(Excerpted data begins)

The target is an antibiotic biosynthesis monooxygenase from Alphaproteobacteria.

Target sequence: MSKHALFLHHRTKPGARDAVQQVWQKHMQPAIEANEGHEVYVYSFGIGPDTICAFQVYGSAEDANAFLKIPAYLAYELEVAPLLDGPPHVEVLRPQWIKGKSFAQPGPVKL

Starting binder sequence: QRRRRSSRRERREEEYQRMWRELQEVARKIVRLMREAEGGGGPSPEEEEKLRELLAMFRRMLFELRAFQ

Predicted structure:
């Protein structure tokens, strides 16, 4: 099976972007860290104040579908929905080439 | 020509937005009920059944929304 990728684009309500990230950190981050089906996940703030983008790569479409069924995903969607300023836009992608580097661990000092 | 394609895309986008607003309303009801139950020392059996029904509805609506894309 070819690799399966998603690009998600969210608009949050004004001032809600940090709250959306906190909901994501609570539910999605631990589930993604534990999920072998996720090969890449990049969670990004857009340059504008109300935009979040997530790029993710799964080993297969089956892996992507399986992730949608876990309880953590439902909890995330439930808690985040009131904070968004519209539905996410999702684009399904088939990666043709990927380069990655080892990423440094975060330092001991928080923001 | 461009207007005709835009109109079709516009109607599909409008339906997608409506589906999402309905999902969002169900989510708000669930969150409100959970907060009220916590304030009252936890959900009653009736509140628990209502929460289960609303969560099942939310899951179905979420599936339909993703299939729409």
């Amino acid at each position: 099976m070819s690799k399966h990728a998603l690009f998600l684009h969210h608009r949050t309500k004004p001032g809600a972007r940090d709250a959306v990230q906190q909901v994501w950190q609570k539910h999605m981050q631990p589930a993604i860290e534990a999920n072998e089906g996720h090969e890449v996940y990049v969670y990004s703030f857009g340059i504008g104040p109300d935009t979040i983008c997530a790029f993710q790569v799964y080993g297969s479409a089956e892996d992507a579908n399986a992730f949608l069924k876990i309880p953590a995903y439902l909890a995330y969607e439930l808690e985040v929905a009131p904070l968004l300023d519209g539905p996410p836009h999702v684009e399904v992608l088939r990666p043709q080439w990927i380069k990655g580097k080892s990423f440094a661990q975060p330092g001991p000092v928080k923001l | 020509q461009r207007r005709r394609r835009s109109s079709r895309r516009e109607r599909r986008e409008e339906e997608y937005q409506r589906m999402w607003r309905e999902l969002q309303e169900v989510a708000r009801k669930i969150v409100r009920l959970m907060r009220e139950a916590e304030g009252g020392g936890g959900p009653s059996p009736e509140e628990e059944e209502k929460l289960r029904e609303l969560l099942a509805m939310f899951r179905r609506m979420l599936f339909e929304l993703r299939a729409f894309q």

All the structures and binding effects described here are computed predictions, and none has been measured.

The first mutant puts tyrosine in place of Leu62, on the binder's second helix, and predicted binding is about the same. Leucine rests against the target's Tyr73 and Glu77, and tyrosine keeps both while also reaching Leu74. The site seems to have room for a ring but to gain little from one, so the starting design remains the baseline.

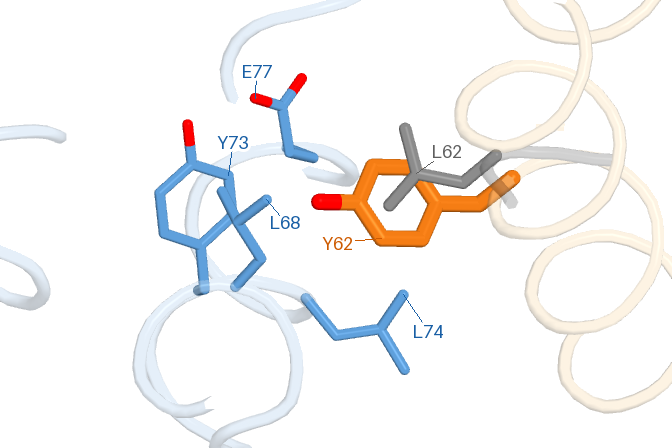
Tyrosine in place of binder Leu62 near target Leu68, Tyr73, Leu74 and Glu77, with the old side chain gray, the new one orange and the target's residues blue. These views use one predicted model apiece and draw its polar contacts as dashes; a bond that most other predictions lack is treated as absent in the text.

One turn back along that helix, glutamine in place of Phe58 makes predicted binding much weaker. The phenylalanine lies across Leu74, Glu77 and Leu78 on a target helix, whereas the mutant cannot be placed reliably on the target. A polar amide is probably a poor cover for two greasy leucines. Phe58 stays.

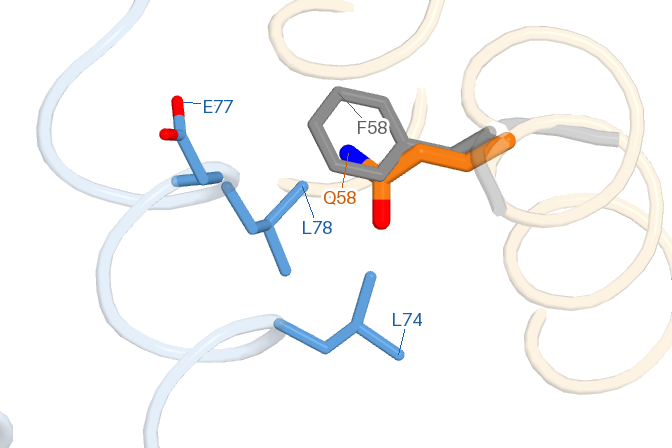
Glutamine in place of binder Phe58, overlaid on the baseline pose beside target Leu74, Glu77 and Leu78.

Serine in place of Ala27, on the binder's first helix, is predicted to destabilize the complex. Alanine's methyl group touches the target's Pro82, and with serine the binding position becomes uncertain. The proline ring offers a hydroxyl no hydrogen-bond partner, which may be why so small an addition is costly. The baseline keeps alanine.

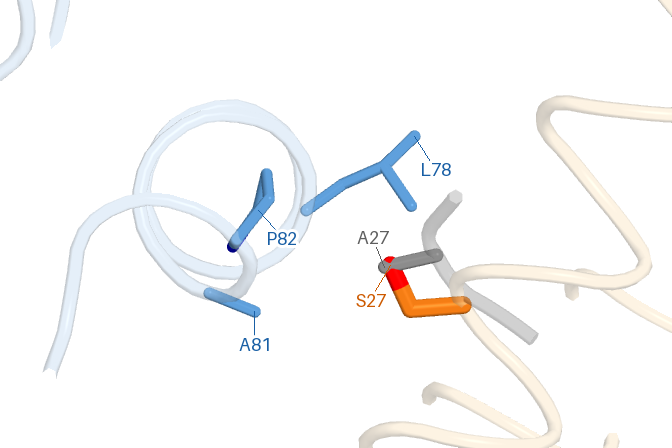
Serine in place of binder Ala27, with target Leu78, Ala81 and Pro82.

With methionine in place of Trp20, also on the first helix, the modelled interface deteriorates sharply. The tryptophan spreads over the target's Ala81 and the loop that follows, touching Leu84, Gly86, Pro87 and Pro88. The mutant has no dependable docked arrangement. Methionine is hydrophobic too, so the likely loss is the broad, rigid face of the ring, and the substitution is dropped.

(Excerpted data ends)

• Problem details:
Make an exact copy of the listing above, omitting the pictures.

• Answer for the task:
The target is an antibiotic biosynthesis monooxygenase from Alphaproteobacteria.

Target sequence: MSKHALFLHHRTKPGARDAVQQVWQKHMQPAIEANEGHEVYVYSFGIGPDTICAFQVYGSAEDANAFLKIPAYLAYELEVAPLLDGPPHVEVLRPQWIKGKSFAQPGPVKL

Starting binder sequence: QRRRRSSRRERREEEYQRMWRELQEVARKIVRLMREAEGGGGPSPEEEEKLRELLAMFRRMLFELRAFQ

Predicted structure:
């Protein structure tokens, strides 16, 4: 099976972007860290104040579908929905080439 | 020509937005009920059944929304 990728684009309500990230950190981050089906996940703030983008790569479409069924995903969607300023836009992608580097661990000092 | 394609895309986008607003309303009801139950020392059996029904509805609506894309 070819690799399966998603690009998600969210608009949050004004001032809600940090709250959306906190909901994501609570539910999605631990589930993604534990999920072998996720090969890449990049969670990004857009340059504008109300935009979040997530790029993710799964080993297969089956892996992507399986992730949608876990309880953590439902909890995330439930808690985040009131904070968004519209539905996410999702684009399904088939990666043709990927380069990655080892990423440094975060330092001991928080923001 | 461009207007005709835009109109079709516009109607599909409008339906997608409506589906999402309905999902969002169900989510708000669930969150409100959970907060009220916590304030009252936890959900009653009736509140628990209502929460289960609303969560099942939310899951179905979420599936339909993703299939729409």
């Amino acid at each position: 099976m070819s690799k399966h990728a998603l690009f998600l684009h969210h608009r949050t309500k004004p001032g809600a972007r940090d709250a959306v990230q906190q909901v994501w950190q609570k539910h999605m981050q631990p589930a993604i860290e534990a999920n072998e089906g996720h090969e890449v996940y990049v969670y990004s703030f857009g340059i504008g104040p109300d935009t979040i983008c997530a790029f993710q790569v799964y080993g297969s479409a089956e892996d992507a579908n399986a992730f949608l069924k876990i309880p953590a995903y439902l909890a995330y969607e439930l808690e985040v929905a009131p904070l968004l300023d519209g539905p996410p836009h999702v684009e399904v992608l088939r990666p043709q080439w990927i380069k990655g580097k080892s990423f440094a661990q975060p330092g001991p000092v928080k923001l | 020509q461009r207007r005709r394609r835009s109109s079709r895309r516009e109607r599909r986008e409008e339906e997608y937005q409506r589906m999402w607003r309905e999902l969002q309303e169900v989510a708000r009801k669930i969150v409100r009920l959970m907060r009220e139950a916590e304030g009252g020392g936890g959900p009653s059996p009736e509140e628990e059944e209502k929460l289960r029904e609303l969560l099942a509805m939310f899951r179905r609506m979420l599936f339909e929304l993703r299939a729409f894309q």

All the structures and binding effects described here are computed predictions, and none has been measured.

The first mutant puts tyrosine in place of Leu62, on the binder's second helix, and predicted binding is about the same. Leucine rests against the target's Tyr73 and Glu77, and tyrosine keeps both while also reaching Leu74. The site seems to have room for a ring but to gain little from one, so the starting design remains the baseline.

Tyrosine in place of binder Leu62 near target Leu68, Tyr73, Leu74 and Glu77, with the old side chain gray, the new one orange and the target's residues blue. These views use one predicted model apiece and draw its polar contacts as dashes; a bond that most other predictions lack is treated as absent in the text.

One turn back along that helix, glutamine in place of Phe58 makes predicted binding much weaker. The phenylalanine lies across Leu74, Glu77 and Leu78 on a target helix, whereas the mutant cannot be placed reliably on the target. A polar amide is probably a poor cover for two greasy leucines. Phe58 stays.

Glutamine in place of binder Phe58, overlaid on the baseline pose beside target Leu74, Glu77 and Leu78.

Serine in place of Ala27, on the binder's first helix, is predicted to destabilize the complex. Alanine's methyl group touches the target's Pro82, and with serine the binding position becomes uncertain. The proline ring offers a hydroxyl no hydrogen-bond partner, which may be why so small an addition is costly. The baseline keeps alanine.

Serine in place of binder Ala27, with target Leu78, Ala81 and Pro82.

With methionine in place of Trp20, also on the first helix, the modelled interface deteriorates sharply. The tryptophan spreads over the target's Ala81 and the loop that follows, touching Leu84, Gly86, Pro87 and Pro88. The mutant has no dependable docked arrangement. Methionine is hydrophobic too, so the likely loss is the broad, rigid face of the ring, and the substitution is dropped.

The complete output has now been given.